Technically speaking, none of these experts are wrong. But nobody is seeing the entire picture either. Each individual mental model is just one view of reality. The challenges and situations we face in life cannot be entirely explained by one field or industry.
All perspectives hold some truth. None of them contain the complete truth.
Relying on a narrow set of thinking tools is like wearing a mental straight jacket. Your cognitive range of motion is limited. When your set of mental models is limited, so is your potential for finding a solution. In order to unleash your full potential, you have to collect a range of mental models. You have to build out your toolbox. Thus, the secret to great thinking is to learn and employ a variety of mental models.

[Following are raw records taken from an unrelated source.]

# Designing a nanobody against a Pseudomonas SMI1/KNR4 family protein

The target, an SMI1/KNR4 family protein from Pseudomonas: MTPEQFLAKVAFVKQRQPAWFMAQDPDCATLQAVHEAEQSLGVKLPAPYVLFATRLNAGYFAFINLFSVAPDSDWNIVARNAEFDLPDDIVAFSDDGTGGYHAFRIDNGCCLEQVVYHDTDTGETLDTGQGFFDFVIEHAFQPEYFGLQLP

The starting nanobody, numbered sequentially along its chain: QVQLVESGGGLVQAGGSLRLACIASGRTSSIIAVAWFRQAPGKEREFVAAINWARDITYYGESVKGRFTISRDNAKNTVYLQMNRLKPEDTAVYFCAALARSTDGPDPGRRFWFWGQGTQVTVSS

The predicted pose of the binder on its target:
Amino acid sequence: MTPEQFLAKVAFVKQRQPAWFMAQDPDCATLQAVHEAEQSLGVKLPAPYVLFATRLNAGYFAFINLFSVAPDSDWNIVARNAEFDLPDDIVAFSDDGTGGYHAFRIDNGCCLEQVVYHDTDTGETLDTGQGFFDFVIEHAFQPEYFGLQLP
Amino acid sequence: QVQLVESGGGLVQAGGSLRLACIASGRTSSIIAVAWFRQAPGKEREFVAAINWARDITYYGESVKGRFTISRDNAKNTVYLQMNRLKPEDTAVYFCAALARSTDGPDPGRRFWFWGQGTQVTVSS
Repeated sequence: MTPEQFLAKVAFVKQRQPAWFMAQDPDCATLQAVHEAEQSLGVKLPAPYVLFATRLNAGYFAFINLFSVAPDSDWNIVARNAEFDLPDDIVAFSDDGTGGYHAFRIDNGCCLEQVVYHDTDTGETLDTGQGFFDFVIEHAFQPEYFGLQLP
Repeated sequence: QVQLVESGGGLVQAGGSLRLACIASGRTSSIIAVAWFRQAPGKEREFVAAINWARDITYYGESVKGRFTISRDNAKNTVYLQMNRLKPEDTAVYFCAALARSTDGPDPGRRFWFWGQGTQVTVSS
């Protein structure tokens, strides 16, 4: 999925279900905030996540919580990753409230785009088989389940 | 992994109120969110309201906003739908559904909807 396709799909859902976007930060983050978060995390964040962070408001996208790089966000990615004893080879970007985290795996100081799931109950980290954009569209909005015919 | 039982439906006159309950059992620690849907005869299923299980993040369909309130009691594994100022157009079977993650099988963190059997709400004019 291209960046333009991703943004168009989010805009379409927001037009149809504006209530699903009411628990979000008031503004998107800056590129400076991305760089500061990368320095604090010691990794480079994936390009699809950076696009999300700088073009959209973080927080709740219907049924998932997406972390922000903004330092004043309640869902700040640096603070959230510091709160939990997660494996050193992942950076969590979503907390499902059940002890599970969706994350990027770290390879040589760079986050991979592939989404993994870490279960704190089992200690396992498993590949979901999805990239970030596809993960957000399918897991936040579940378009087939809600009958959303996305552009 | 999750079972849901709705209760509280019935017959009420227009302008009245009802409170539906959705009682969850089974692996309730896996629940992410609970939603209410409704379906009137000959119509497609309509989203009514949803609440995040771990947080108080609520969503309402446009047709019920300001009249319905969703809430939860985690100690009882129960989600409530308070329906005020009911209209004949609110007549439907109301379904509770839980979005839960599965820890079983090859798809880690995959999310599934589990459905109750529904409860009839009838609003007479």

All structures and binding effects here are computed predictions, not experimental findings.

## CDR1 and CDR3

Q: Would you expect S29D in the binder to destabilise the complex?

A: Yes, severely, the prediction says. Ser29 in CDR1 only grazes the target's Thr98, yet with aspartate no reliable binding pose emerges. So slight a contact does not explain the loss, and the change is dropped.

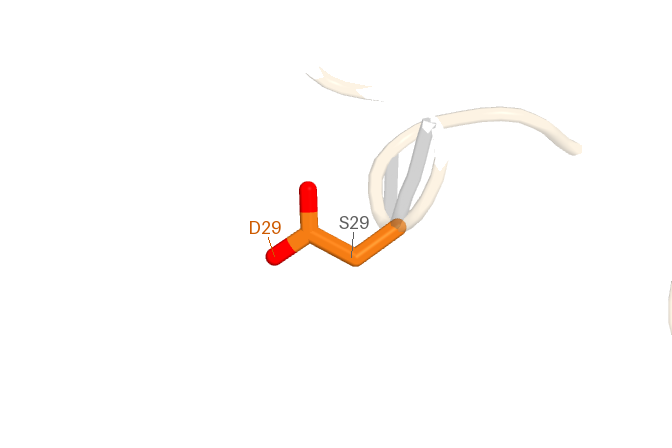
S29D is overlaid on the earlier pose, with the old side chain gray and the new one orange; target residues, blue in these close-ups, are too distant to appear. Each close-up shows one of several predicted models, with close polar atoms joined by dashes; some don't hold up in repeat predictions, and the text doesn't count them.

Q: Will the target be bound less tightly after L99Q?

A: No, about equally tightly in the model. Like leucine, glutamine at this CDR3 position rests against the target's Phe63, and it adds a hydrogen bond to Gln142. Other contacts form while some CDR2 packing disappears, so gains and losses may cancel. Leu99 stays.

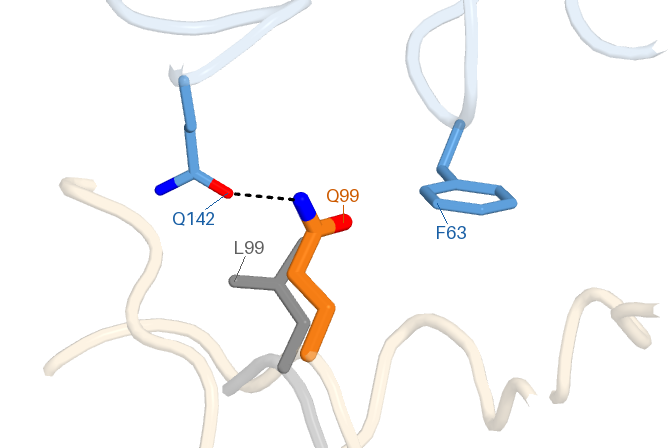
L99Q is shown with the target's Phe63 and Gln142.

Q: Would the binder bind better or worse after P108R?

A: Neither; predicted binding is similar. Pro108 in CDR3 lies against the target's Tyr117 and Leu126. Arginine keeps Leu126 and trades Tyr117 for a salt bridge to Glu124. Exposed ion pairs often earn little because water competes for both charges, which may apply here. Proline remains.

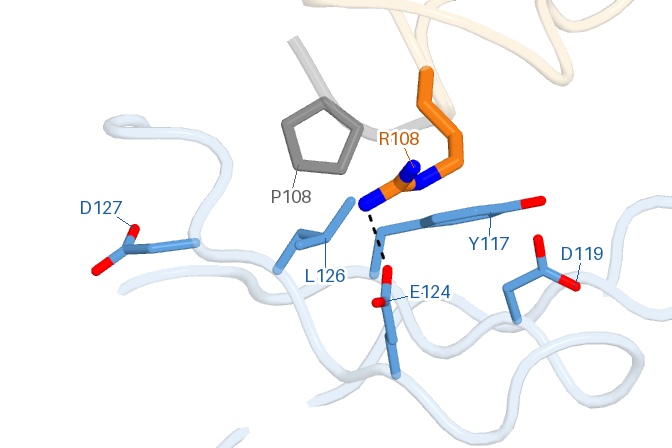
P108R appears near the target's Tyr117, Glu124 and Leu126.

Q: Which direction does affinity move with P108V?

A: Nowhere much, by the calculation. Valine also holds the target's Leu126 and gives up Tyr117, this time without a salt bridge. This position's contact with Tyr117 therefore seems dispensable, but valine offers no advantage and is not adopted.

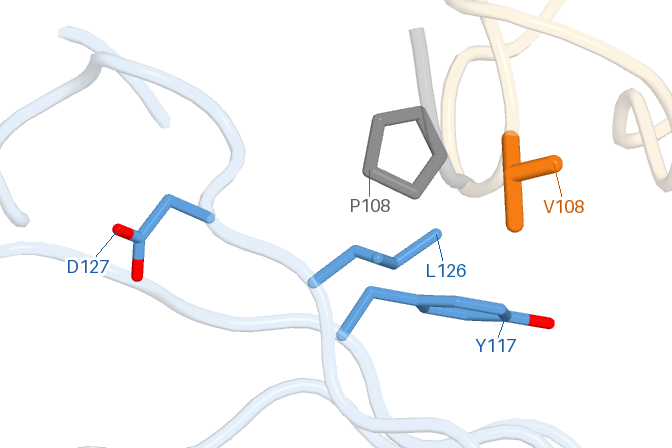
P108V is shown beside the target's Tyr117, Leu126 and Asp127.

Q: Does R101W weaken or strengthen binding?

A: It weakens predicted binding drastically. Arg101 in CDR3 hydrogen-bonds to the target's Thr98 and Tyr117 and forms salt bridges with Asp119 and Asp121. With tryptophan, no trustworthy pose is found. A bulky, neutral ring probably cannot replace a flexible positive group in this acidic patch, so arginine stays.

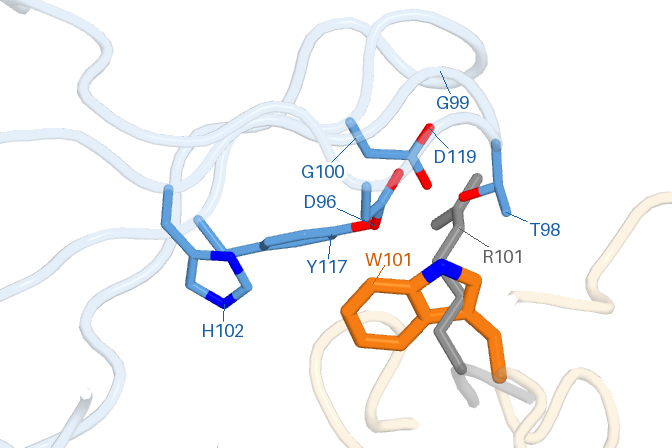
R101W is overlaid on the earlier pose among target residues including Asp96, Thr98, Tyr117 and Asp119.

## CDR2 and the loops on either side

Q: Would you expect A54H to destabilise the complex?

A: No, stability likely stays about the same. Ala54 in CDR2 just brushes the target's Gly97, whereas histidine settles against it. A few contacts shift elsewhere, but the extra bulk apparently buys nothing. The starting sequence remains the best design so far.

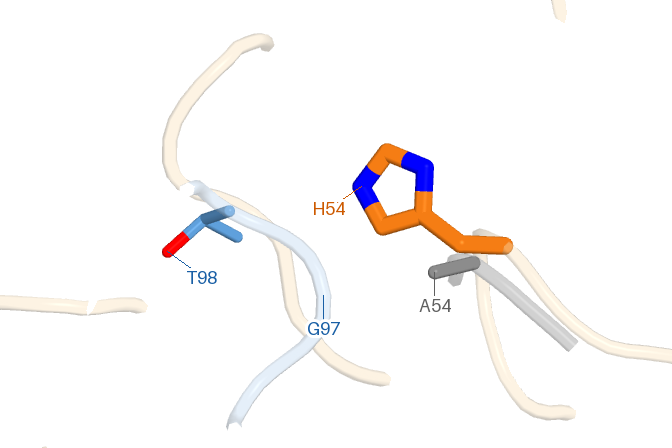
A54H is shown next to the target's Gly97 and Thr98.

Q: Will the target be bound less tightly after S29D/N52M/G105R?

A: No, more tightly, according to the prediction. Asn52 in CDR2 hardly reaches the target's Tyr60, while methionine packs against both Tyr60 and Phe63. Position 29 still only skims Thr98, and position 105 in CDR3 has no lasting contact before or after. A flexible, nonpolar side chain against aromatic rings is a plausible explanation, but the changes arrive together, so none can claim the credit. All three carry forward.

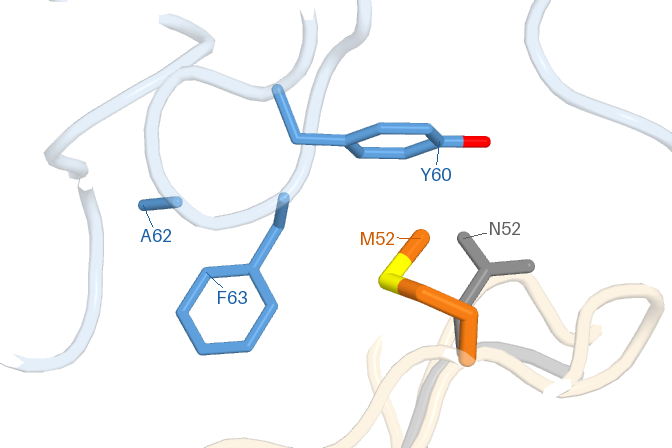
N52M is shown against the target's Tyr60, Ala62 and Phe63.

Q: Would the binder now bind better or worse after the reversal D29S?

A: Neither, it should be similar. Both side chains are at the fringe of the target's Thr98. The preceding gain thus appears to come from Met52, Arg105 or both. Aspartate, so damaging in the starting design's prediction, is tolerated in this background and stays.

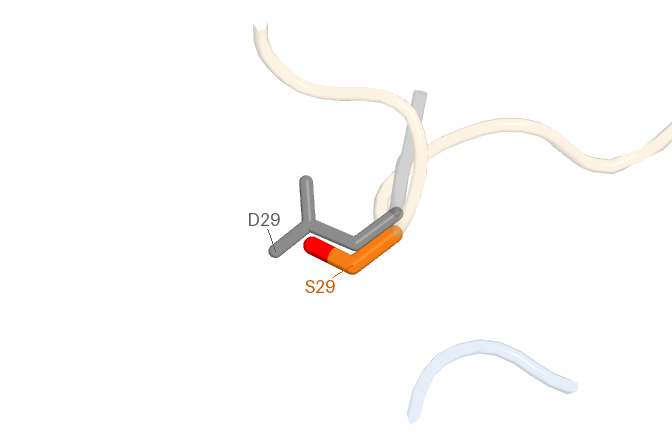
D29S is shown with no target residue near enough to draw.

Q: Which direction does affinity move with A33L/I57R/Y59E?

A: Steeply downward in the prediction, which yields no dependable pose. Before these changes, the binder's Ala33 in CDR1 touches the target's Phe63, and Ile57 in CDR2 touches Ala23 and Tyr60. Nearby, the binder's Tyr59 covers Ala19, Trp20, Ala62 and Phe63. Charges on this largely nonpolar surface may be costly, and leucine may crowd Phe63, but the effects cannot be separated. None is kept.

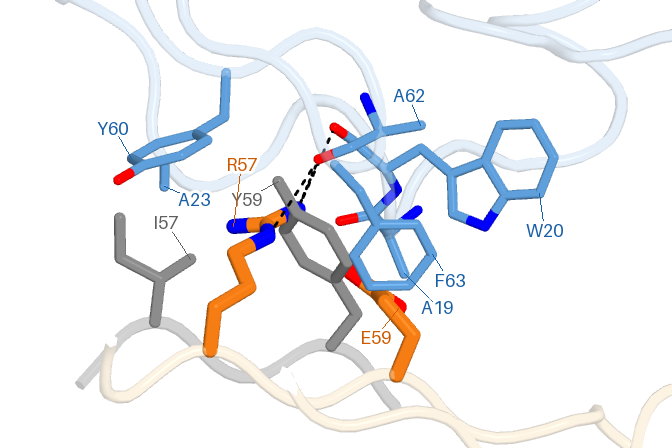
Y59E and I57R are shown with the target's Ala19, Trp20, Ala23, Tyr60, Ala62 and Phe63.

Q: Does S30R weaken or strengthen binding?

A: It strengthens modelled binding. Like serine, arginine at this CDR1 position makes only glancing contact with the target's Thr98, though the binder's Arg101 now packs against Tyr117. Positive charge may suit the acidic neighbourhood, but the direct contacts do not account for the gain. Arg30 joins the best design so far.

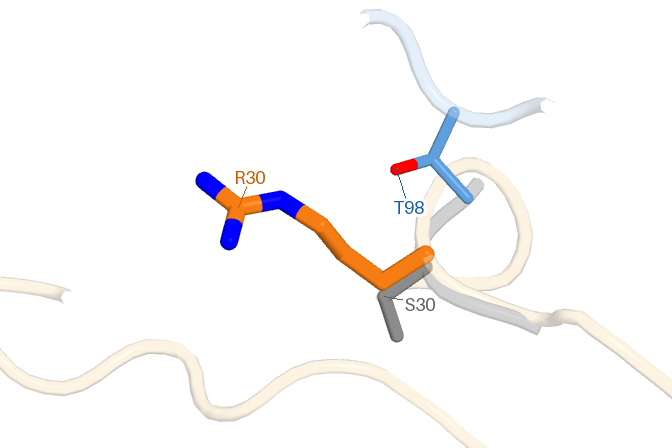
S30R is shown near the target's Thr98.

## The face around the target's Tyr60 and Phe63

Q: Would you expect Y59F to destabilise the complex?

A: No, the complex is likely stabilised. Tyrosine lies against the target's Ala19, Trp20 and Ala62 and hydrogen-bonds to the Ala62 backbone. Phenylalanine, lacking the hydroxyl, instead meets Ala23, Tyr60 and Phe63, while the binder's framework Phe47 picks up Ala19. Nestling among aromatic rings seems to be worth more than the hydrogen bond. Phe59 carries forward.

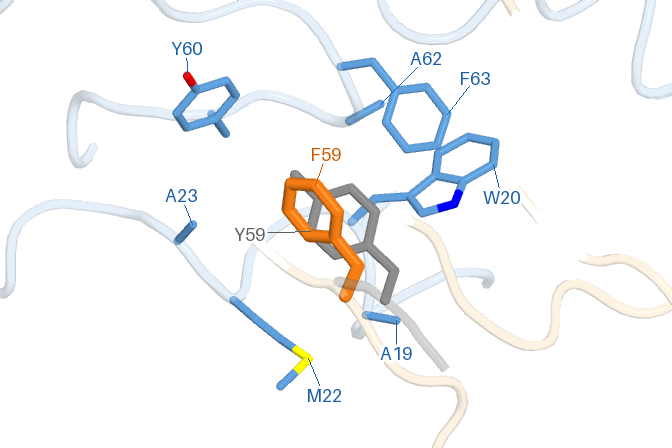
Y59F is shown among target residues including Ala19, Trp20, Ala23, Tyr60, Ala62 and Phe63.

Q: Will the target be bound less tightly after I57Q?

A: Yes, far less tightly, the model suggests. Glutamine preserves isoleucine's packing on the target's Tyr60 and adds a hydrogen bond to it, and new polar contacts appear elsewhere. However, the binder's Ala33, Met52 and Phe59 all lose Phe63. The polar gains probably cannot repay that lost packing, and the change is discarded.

Expanding Your Set of Mental Models

The process of accumulating mental models is somewhat like improving your vision. Each eye can see something on its own. But if you cover one of them, you lose part of the scene. It’s impossible to see the full picture when you’re only looking through one eye.
Similarly, mental models provide an internal picture of how the world works. We should continuously upgrade and improve the quality of this picture. This means reading widely from good books, studying the fundamentals of seemingly unrelated fields, and learning from people with wildly different life experiences.
The mind's eye needs a variety of mental models to piece together a complete picture of how the world works. The more sources you have to draw upon, the clearer your thinking becomes. As the philosopher Alain de Botton notes, “The chief enemy of good decisions is a lack of sufficient perspectives on a problem.”

The Pursuit of Liquid Knowledge

In school, we tend to separate knowledge into different silos—biology, economics, history, physics, philosophy. In the real world, information is rarely divided into neatly defined categories. In the words of Charlie Munger, “All the wisdom of the world is not to be found in one little academic department.”
World-class thinkers are often silo-free thinkers. They avoid looking at life through the lens of one subject. Instead, they develop “liquid knowledge” that flows easily from one topic to the next.
This is why it is important to not only learn new mental models, but to consider how they connect with one another. Creativity and innovation often arise at the intersection of ideas. By spotting the links between various mental models, you can identify solutions that most people overlook.

Tools for Thinking Better

Here's the good news:
You don't need to master every detail of every subject to become a world-class thinker. Of all the mental models humankind has generated throughout history, there are just a few dozen that you need to learn to have a firm grasp of how the world works.
Many of the most important mental models are the big ideas from disciplines like biology, chemistry, physics, economics, mathematics, psychology, philosophy. Each field has a few mental models that form the backbone of the topic. For example, some of the pillar mental models from economics include ideas like Incentives, Scarcity, and Economies of Scale.
If you can master the fundamentals of each discipline, then you can develop a remarkably accurate and useful picture of life. To quote Charlie Munger again, “80 or 90 important models will carry about 90 percent of the freight in making you a worldly-wise person. And, of those, only a mere handful really carry very heavy freight.”
I've made it a personal mission to uncover the big models that carry the heavy freight in life. After researching more than 1,000 different mental models, I gradually narrowed it down to a few dozen that matter most. I've written about some of them previously, like entropy and inversion, and I'll be covering more of them in the future. If you're interested, you can browse my slowly expanding list of mental models.
My hope is to create a list of the most important mental models from a wide range of disciplines and explain them in a way that is not only easy to understand, but also meaningful and practical to the daily life of the average person. With any luck, we can all learn how to think just a little bit better.